DMP and cloud computing, a necessary combination

To understand how machine learning and AI collaborate with DMP structures, it is useful to recall the purpose of the latter, namely, to create audiences to which targeted marketing campaigns can be addressed. Not only. DMPs also allow you to measure which campaigns have been most successful and which have been the most profitable channels in this regard. The problem of traditional DMPs, however, is the same as that of classic data warehouses: they operate on structured data but are unsuitable for handling huge quantities of unstructured data. To do this you need intermediate storage systems such as data lake in which to store logs from disparate sources, "clean them" and make them available for the analyzes that the company needs. In other words, in today's world dominated by big data, these operations require the use of cloud computing for its intrinsic scalability and its ability to process petabytes of data. Which would be impossible for human beings to do it.

 

What machine learning and AI do in DMPs

This is where artificial intelligence and its multidimensional understanding of language, objects, images and sounds come into play. An understanding that, then, in machine learning translates into the aptitude to learn constantly and independently by drawing on this vast amount of data.

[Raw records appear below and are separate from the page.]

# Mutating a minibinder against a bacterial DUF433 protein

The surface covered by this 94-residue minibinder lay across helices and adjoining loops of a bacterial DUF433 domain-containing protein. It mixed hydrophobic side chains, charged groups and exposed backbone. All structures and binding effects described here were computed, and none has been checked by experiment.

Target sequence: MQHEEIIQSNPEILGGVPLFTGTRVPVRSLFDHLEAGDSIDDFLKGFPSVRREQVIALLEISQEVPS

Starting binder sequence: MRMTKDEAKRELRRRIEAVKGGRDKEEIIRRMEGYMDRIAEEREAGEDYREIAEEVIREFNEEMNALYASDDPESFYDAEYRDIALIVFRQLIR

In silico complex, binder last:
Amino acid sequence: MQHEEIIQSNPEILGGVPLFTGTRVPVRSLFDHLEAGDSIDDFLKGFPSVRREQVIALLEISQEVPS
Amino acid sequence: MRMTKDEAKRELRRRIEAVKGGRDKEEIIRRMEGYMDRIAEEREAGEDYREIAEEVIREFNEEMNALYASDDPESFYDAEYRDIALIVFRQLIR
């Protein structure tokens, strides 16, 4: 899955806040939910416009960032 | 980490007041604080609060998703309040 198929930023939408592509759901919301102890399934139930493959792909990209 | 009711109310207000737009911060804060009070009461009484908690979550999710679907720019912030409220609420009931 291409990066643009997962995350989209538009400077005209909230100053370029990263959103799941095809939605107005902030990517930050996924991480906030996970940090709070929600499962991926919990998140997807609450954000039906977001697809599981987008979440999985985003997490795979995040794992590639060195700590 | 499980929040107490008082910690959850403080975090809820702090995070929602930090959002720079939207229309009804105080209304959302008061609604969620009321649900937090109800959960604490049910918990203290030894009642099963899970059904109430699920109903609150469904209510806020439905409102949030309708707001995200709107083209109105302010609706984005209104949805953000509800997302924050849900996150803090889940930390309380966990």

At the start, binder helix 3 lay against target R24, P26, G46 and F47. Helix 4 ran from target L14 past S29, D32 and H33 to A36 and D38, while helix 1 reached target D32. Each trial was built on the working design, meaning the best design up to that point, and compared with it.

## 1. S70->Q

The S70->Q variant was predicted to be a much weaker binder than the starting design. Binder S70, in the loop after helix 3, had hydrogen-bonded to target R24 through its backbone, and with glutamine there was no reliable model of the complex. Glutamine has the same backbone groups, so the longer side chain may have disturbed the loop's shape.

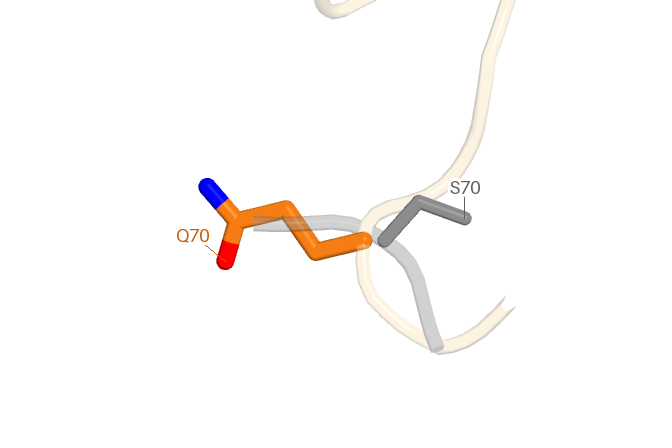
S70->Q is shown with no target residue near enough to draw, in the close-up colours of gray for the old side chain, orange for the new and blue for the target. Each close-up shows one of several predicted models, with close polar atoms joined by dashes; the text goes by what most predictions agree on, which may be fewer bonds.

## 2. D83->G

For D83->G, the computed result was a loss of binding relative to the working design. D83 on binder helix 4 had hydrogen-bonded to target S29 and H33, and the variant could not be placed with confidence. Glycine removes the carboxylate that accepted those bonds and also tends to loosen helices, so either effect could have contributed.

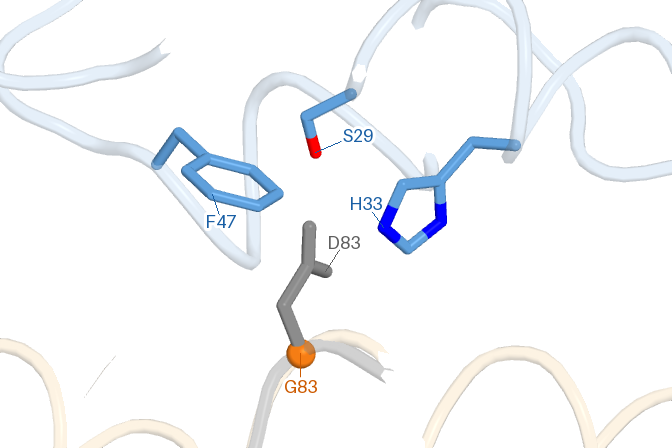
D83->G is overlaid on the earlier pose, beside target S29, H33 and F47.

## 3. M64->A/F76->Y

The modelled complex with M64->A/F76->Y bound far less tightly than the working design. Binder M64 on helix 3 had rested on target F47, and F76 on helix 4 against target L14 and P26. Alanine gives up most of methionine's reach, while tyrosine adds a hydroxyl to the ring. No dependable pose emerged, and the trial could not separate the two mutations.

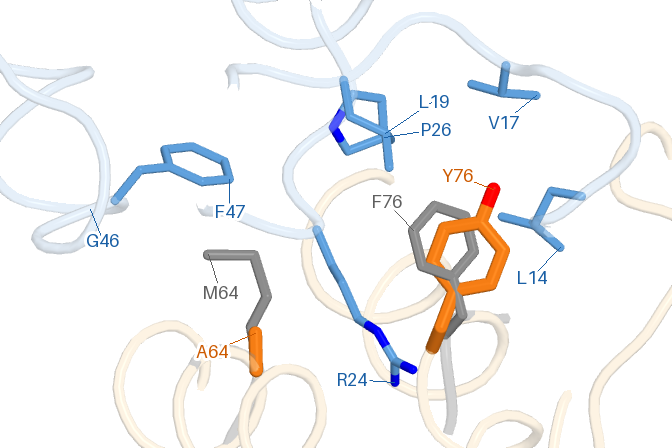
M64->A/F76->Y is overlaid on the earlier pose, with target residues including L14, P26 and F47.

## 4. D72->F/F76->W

In this way, cloud based DMP solutions not only store customer information, but can also compare it, identify patterns, draw conclusions on each user starting from the data concerning him. The use of Cloud data management platforms, therefore, lends itself to intercepting the dynamic variety of both e-shoppers and consumers, whose movements can be traced in the physical world thanks to IoT devices. Of all this wide audience, it is possible to record tastes, trends, propensities to purchase by conveying the set of behavioral information collected in homogeneous clusters. A very valuable knowledge in the decision-making process of marketers, because it is based not on impressions or generic market trends, but on the objective detection of certain consumer behaviors.

 

A revolution that transforms descriptive analysis into predictive

To simplify this decision-making process, the synthesis of machine learning and AI in modern DMPs offers analytical dashboards as an output in a visual format of immediate understanding. That segment of the public to be offered with effective engagement actions is the result of more reliable marketing models and, above all, generated in real time by the continuous flow of data that feeds the platform. In essence, it is not the result of a static analysis or which is likely to be already dated within a few weeks. After all, the great revolution in the combination of artificial intelligence and Data management platform lies in the transformation of this analysis from a descriptive typology into a predictive one, that is, capable of anticipating what the customer's next move will be. Without machine learning and its ability to learn by gathering and crossing a huge amount of data, looking for links and connections, this would not be possible.